What is required:
Your copy should repeat each record below exactly and contain no images.

Source data
Segment Open

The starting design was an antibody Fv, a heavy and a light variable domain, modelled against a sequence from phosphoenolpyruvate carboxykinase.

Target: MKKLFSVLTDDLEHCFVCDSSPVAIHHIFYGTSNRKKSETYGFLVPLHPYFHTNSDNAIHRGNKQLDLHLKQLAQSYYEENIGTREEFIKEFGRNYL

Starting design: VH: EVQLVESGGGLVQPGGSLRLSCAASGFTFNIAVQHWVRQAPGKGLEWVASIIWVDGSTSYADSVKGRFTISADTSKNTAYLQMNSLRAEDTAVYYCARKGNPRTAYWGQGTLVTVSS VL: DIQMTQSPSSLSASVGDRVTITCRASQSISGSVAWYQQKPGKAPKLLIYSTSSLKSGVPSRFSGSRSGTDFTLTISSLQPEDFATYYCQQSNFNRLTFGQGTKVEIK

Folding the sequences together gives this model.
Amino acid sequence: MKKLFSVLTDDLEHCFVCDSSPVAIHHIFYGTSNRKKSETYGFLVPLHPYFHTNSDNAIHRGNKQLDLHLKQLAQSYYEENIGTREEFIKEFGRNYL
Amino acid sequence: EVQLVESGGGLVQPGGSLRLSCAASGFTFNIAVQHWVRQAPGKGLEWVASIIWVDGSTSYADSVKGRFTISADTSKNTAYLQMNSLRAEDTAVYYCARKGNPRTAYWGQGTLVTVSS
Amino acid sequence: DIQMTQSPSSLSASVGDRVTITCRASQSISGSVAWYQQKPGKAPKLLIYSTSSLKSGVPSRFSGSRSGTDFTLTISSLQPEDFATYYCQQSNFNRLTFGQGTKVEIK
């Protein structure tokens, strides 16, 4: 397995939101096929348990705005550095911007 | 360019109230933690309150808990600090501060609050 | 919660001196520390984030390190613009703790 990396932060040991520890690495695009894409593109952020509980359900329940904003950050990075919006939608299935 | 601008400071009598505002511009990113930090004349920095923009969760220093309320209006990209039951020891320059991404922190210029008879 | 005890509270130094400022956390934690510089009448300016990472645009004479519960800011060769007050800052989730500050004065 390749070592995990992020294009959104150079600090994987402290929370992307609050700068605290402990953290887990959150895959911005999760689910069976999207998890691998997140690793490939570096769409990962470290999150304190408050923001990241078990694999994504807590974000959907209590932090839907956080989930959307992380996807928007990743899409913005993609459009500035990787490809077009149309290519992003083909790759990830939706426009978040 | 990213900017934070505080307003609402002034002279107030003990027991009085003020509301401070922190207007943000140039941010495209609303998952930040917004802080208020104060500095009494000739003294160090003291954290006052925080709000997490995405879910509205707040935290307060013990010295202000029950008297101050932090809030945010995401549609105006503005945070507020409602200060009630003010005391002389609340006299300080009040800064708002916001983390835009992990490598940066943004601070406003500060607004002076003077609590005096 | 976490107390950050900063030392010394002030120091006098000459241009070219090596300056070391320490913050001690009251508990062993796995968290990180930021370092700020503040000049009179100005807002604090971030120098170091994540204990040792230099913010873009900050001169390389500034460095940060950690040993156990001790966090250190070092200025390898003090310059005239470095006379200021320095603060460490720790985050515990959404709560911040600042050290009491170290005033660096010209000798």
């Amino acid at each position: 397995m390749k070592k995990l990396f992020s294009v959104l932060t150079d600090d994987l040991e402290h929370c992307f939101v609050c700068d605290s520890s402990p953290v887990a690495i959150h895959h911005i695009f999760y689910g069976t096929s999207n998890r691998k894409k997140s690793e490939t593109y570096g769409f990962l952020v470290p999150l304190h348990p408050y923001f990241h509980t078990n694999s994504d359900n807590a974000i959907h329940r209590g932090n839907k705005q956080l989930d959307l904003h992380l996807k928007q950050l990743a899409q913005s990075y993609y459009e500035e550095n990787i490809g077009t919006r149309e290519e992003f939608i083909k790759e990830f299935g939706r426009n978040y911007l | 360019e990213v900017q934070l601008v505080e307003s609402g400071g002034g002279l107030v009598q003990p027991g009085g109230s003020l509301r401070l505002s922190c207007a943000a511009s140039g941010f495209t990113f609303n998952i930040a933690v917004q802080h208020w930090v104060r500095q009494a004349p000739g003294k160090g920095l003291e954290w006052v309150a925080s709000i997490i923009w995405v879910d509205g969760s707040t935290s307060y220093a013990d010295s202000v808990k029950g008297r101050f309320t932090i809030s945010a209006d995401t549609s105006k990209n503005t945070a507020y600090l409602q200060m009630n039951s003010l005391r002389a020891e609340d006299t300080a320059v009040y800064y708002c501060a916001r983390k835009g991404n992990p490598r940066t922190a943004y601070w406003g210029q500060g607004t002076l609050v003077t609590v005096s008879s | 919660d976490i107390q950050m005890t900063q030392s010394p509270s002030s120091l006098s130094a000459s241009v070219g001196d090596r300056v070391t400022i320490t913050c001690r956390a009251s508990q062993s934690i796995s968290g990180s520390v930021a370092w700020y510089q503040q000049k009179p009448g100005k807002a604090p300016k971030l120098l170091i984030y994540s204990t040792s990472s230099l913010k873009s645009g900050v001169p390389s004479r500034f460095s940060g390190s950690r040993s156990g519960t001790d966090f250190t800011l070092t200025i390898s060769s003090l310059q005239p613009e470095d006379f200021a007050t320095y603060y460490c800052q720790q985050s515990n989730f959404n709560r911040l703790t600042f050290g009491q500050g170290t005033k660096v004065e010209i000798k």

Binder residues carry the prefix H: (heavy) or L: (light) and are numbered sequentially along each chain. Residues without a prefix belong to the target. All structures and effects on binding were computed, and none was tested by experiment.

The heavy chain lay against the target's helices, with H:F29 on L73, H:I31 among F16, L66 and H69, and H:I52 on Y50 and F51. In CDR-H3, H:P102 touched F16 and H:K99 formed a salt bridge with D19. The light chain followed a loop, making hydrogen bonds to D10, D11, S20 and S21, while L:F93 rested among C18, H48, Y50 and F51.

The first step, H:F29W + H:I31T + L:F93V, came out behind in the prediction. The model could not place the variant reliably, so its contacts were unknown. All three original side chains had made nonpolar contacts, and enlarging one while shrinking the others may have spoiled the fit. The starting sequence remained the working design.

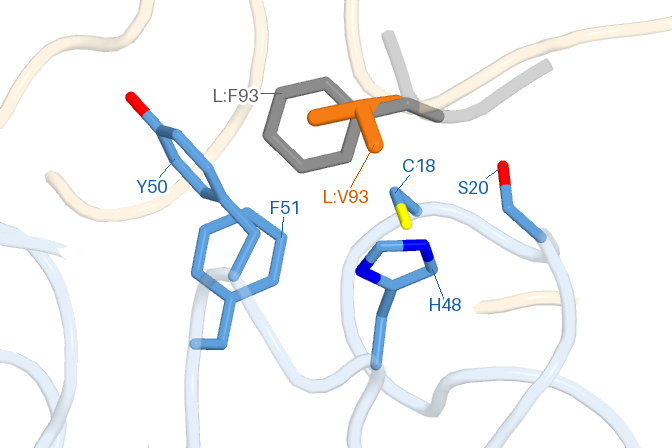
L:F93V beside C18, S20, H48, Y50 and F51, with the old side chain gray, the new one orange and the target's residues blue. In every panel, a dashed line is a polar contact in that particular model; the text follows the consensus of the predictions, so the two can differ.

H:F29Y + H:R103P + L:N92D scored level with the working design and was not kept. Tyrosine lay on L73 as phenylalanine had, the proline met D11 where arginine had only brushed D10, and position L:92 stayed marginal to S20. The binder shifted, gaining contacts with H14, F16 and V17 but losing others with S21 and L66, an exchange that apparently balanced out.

Segment Closed

The answer:
The starting design was an antibody Fv, a heavy and a light variable domain, modelled against a sequence from phosphoenolpyruvate carboxykinase.

Target: MKKLFSVLTDDLEHCFVCDSSPVAIHHIFYGTSNRKKSETYGFLVPLHPYFHTNSDNAIHRGNKQLDLHLKQLAQSYYEENIGTREEFIKEFGRNYL

Starting design: VH: EVQLVESGGGLVQPGGSLRLSCAASGFTFNIAVQHWVRQAPGKGLEWVASIIWVDGSTSYADSVKGRFTISADTSKNTAYLQMNSLRAEDTAVYYCARKGNPRTAYWGQGTLVTVSS VL: DIQMTQSPSSLSASVGDRVTITCRASQSISGSVAWYQQKPGKAPKLLIYSTSSLKSGVPSRFSGSRSGTDFTLTISSLQPEDFATYYCQQSNFNRLTFGQGTKVEIK

Folding the sequences together gives this model.
Amino acid sequence: MKKLFSVLTDDLEHCFVCDSSPVAIHHIFYGTSNRKKSETYGFLVPLHPYFHTNSDNAIHRGNKQLDLHLKQLAQSYYEENIGTREEFIKEFGRNYL
Amino acid sequence: EVQLVESGGGLVQPGGSLRLSCAASGFTFNIAVQHWVRQAPGKGLEWVASIIWVDGSTSYADSVKGRFTISADTSKNTAYLQMNSLRAEDTAVYYCARKGNPRTAYWGQGTLVTVSS
Amino acid sequence: DIQMTQSPSSLSASVGDRVTITCRASQSISGSVAWYQQKPGKAPKLLIYSTSSLKSGVPSRFSGSRSGTDFTLTISSLQPEDFATYYCQQSNFNRLTFGQGTKVEIK
């Protein structure tokens, strides 16, 4: 397995939101096929348990705005550095911007 | 360019109230933690309150808990600090501060609050 | 919660001196520390984030390190613009703790 990396932060040991520890690495695009894409593109952020509980359900329940904003950050990075919006939608299935 | 601008400071009598505002511009990113930090004349920095923009969760220093309320209006990209039951020891320059991404922190210029008879 | 005890509270130094400022956390934690510089009448300016990472645009004479519960800011060769007050800052989730500050004065 390749070592995990992020294009959104150079600090994987402290929370992307609050700068605290402990953290887990959150895959911005999760689910069976999207998890691998997140690793490939570096769409990962470290999150304190408050923001990241078990694999994504807590974000959907209590932090839907956080989930959307992380996807928007990743899409913005993609459009500035990787490809077009149309290519992003083909790759990830939706426009978040 | 990213900017934070505080307003609402002034002279107030003990027991009085003020509301401070922190207007943000140039941010495209609303998952930040917004802080208020104060500095009494000739003294160090003291954290006052925080709000997490995405879910509205707040935290307060013990010295202000029950008297101050932090809030945010995401549609105006503005945070507020409602200060009630003010005391002389609340006299300080009040800064708002916001983390835009992990490598940066943004601070406003500060607004002076003077609590005096 | 976490107390950050900063030392010394002030120091006098000459241009070219090596300056070391320490913050001690009251508990062993796995968290990180930021370092700020503040000049009179100005807002604090971030120098170091994540204990040792230099913010873009900050001169390389500034460095940060950690040993156990001790966090250190070092200025390898003090310059005239470095006379200021320095603060460490720790985050515990959404709560911040600042050290009491170290005033660096010209000798």
């Amino acid at each position: 397995m390749k070592k995990l990396f992020s294009v959104l932060t150079d600090d994987l040991e402290h929370c992307f939101v609050c700068d605290s520890s402990p953290v887990a690495i959150h895959h911005i695009f999760y689910g069976t096929s999207n998890r691998k894409k997140s690793e490939t593109y570096g769409f990962l952020v470290p999150l304190h348990p408050y923001f990241h509980t078990n694999s994504d359900n807590a974000i959907h329940r209590g932090n839907k705005q956080l989930d959307l904003h992380l996807k928007q950050l990743a899409q913005s990075y993609y459009e500035e550095n990787i490809g077009t919006r149309e290519e992003f939608i083909k790759e990830f299935g939706r426009n978040y911007l | 360019e990213v900017q934070l601008v505080e307003s609402g400071g002034g002279l107030v009598q003990p027991g009085g109230s003020l509301r401070l505002s922190c207007a943000a511009s140039g941010f495209t990113f609303n998952i930040a933690v917004q802080h208020w930090v104060r500095q009494a004349p000739g003294k160090g920095l003291e954290w006052v309150a925080s709000i997490i923009w995405v879910d509205g969760s707040t935290s307060y220093a013990d010295s202000v808990k029950g008297r101050f309320t932090i809030s945010a209006d995401t549609s105006k990209n503005t945070a507020y600090l409602q200060m009630n039951s003010l005391r002389a020891e609340d006299t300080a320059v009040y800064y708002c501060a916001r983390k835009g991404n992990p490598r940066t922190a943004y601070w406003g210029q500060g607004t002076l609050v003077t609590v005096s008879s | 919660d976490i107390q950050m005890t900063q030392s010394p509270s002030s120091l006098s130094a000459s241009v070219g001196d090596r300056v070391t400022i320490t913050c001690r956390a009251s508990q062993s934690i796995s968290g990180s520390v930021a370092w700020y510089q503040q000049k009179p009448g100005k807002a604090p300016k971030l120098l170091i984030y994540s204990t040792s990472s230099l913010k873009s645009g900050v001169p390389s004479r500034f460095s940060g390190s950690r040993s156990g519960t001790d966090f250190t800011l070092t200025i390898s060769s003090l310059q005239p613009e470095d006379f200021a007050t320095y603060y460490c800052q720790q985050s515990n989730f959404n709560r911040l703790t600042f050290g009491q500050g170290t005033k660096v004065e010209i000798k």

Binder residues carry the prefix H: (heavy) or L: (light) and are numbered sequentially along each chain. Residues without a prefix belong to the target. All structures and effects on binding were computed, and none was tested by experiment.

The heavy chain lay against the target's helices, with H:F29 on L73, H:I31 among F16, L66 and H69, and H:I52 on Y50 and F51. In CDR-H3, H:P102 touched F16 and H:K99 formed a salt bridge with D19. The light chain followed a loop, making hydrogen bonds to D10, D11, S20 and S21, while L:F93 rested among C18, H48, Y50 and F51.

The first step, H:F29W + H:I31T + L:F93V, came out behind in the prediction. The model could not place the variant reliably, so its contacts were unknown. All three original side chains had made nonpolar contacts, and enlarging one while shrinking the others may have spoiled the fit. The starting sequence remained the working design.

L:F93V beside C18, S20, H48, Y50 and F51, with the old side chain gray, the new one orange and the target's residues blue. In every panel, a dashed line is a polar contact in that particular model; the text follows the consensus of the predictions, so the two can differ.

H:F29Y + H:R103P + L:N92D scored level with the working design and was not kept. Tyrosine lay on L73 as phenylalanine had, the proline met D11 where arginine had only brushed D10, and position L:92 stayed marginal to S20. The binder shifted, gaining contacts with H14, F16 and V17 but losing others with S21 and L66, an exchange that apparently balanced out.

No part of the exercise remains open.